姜榕于是向厂人事科正式报告了这件事,同时把于建老家的电话号码一起报上去,没有自己私下去联系。
她作为领导能去于建家走访就可以了,后续找人这事是人事科的事。
如果后续事情发展下去,事态变得更严重,也是由保卫科介入调查,供销科只需要配合,提供一些必要的信息。
于建这事在姜榕这里算是暂时告一段落,他暂时没回来,原本安排给他的工作,只好也暂时先分给其他人做。
答应街道办那个工作人员的事,姜榕也没糊弄,中午在食堂遇到董凤芸时,数遍她说了一下。
董凤芸一向重视姜榕说的话,尤其是能让她特地提的事,她更是重视。
这个星期的星期六跑到供销科请王海涛帮忙捎话,又让嫂子方娇给家里带了个口信,说自己这个星期日有事,就不回制衣厂那边了。
星期日就跟街道办那位工作人员的女儿朱美茵见面了。
姜榕没跟着一起,既然要让董凤芸走技术这条路,以后独当一面,当然也要让她学会如何选择队友。
星期日,于建还是没消息,姜榕星期六回家前特地去人事科了解了一下寻找的进度。
人事科科长说:“我们之前给他老家打过电话,那边说,于建家今年跟往年差不多时间,从老家出发回江凌,但是一直没到,我们已经联系铁路局那边,那边说于建他爸也没能按时回去上班,他爸单位那边的同志正在跟于建老家的铁路局核实他们一家有没有上车。”
这年头没有什么实名制,坐火车‘对票不对人’,如果他们只是普通乘客,找起来还挺麻烦。

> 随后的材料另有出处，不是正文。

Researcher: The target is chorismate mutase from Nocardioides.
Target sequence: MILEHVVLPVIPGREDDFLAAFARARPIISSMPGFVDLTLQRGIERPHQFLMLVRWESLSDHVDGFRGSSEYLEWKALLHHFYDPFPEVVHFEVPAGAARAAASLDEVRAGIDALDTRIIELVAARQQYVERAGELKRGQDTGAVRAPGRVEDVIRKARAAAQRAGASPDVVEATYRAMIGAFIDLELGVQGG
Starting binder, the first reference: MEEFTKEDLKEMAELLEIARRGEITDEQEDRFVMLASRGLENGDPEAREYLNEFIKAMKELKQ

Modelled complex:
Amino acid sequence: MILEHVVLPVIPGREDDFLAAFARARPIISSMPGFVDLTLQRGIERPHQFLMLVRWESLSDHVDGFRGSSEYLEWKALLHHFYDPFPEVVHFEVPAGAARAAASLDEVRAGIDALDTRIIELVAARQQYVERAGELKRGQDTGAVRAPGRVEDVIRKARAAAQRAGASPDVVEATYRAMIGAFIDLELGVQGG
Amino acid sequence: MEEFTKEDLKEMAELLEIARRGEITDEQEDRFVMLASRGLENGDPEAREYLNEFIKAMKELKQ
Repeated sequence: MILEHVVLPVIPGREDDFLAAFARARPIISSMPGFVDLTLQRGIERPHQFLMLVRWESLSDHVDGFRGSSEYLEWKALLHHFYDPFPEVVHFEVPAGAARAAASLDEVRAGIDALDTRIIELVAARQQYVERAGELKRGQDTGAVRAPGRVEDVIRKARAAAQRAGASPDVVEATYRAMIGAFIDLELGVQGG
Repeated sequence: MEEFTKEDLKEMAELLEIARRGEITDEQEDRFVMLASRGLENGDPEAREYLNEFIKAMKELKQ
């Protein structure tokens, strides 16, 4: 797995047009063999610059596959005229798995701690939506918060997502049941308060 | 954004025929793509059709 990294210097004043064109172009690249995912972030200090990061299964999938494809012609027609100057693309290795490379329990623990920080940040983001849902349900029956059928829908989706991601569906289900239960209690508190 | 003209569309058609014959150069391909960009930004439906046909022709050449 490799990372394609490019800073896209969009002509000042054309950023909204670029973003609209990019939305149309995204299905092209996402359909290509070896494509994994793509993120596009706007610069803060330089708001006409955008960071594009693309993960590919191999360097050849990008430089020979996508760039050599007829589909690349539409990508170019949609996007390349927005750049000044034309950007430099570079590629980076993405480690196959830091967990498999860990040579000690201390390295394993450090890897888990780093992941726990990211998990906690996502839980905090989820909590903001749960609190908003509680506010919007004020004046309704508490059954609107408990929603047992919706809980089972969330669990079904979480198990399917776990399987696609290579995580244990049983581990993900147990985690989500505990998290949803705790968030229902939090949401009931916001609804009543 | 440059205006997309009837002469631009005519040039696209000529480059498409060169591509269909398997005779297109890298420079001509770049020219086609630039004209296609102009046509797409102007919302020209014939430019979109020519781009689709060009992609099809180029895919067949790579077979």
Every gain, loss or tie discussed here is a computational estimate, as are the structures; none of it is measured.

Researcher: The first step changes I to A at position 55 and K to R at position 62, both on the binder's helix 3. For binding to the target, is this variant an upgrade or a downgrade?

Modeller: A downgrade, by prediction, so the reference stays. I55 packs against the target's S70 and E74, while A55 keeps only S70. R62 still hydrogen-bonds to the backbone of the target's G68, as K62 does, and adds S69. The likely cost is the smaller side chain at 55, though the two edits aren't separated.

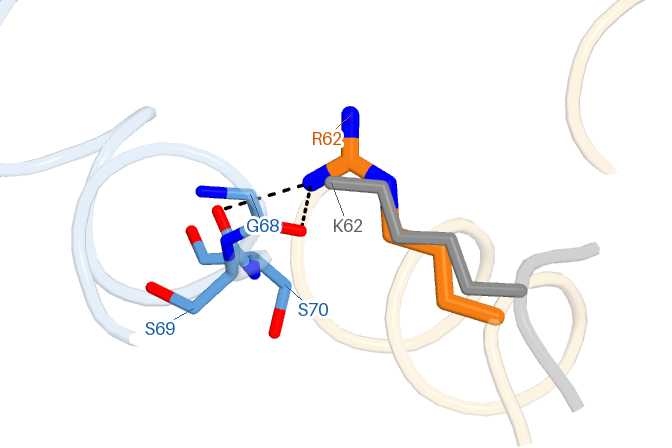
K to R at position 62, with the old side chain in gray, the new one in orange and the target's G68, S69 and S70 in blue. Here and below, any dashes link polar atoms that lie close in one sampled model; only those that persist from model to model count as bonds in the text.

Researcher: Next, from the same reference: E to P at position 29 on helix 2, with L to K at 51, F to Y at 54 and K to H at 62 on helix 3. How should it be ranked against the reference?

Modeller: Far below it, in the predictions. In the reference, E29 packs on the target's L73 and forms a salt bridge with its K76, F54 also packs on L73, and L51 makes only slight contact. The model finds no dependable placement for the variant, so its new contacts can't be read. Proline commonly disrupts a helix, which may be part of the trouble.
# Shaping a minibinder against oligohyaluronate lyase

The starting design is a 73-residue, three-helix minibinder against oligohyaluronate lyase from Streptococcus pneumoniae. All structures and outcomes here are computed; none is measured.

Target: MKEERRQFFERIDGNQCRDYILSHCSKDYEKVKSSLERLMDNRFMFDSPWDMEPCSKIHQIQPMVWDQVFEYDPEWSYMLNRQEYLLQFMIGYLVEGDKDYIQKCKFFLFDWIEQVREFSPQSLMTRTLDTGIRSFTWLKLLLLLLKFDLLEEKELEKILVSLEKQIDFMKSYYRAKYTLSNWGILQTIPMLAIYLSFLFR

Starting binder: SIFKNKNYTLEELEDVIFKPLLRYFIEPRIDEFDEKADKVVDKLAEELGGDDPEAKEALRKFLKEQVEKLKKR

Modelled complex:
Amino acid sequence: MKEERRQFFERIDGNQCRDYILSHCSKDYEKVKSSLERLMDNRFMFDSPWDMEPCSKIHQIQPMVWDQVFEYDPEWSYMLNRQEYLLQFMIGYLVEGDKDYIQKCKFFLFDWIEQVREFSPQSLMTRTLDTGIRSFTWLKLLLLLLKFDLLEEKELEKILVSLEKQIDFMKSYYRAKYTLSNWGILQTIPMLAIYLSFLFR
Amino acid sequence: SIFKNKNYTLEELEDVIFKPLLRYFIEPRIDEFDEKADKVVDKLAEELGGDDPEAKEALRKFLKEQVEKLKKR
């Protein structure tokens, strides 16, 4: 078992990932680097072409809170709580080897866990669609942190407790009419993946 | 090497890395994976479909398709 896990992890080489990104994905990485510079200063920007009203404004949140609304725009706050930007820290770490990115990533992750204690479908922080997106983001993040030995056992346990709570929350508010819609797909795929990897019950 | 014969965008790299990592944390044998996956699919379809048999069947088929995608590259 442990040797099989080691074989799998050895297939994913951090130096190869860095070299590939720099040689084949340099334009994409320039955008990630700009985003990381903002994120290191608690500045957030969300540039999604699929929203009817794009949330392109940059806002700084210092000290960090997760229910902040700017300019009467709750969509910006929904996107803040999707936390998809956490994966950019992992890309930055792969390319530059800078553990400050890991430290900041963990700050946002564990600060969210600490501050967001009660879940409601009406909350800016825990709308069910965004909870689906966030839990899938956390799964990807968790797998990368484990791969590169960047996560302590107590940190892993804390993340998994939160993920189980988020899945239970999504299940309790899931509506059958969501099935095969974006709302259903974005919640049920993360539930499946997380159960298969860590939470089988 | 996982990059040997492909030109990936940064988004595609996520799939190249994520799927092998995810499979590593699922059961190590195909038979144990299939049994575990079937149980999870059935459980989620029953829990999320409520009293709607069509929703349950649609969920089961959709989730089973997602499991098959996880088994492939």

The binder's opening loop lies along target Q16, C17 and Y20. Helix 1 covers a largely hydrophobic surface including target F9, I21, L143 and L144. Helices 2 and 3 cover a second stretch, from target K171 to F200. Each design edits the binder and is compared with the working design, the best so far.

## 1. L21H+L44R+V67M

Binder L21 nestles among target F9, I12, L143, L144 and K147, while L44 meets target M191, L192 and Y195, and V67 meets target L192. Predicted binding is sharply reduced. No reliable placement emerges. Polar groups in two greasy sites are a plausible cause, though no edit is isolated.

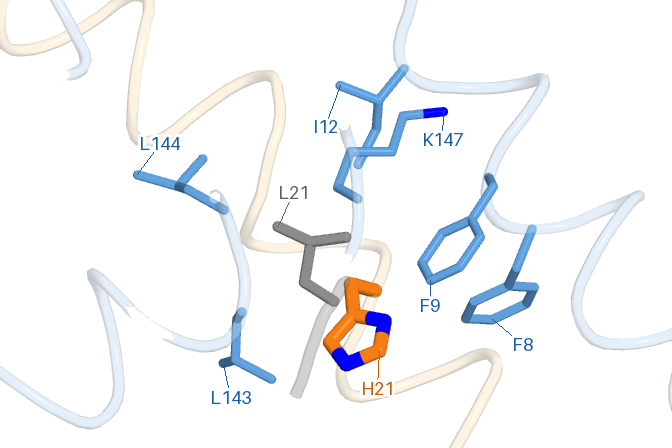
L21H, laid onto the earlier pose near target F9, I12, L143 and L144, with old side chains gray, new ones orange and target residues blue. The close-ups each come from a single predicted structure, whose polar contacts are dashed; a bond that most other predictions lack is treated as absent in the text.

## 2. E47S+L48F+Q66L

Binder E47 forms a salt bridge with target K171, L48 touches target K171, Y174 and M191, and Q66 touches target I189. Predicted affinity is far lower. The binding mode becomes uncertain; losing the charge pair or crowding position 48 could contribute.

但于建他爸在铁路局工作,是铁路局内部人员又是个小领导。
内部人员和直系亲属坐火车都享受福利待遇,哪怕当时车上的工作人员跟他不是同一个局的人,也是在同一个系统。
他爸上车后,不可能不跟对方打个招呼。
姜榕听了人事科科长的话,问道:“我们去联系了他们才核实,也就是说,于建他爸也跟他一样,这么久没能按时回去上班,然后那边竟然是等我们这边联系才查?”
她说着都感觉有点无语了。
于建只是个普通职员,没回来上班影响不大,只要她这个顶头上司帮着遮掩,不上报不追究,上面还有可能不知道,他的活也有别人能替代。
但他爸大小也是个领导,难道不用回来安排手底下人的工作?
而且还是铁路局这样会遇到更多突发情况,需要及时处理的单位。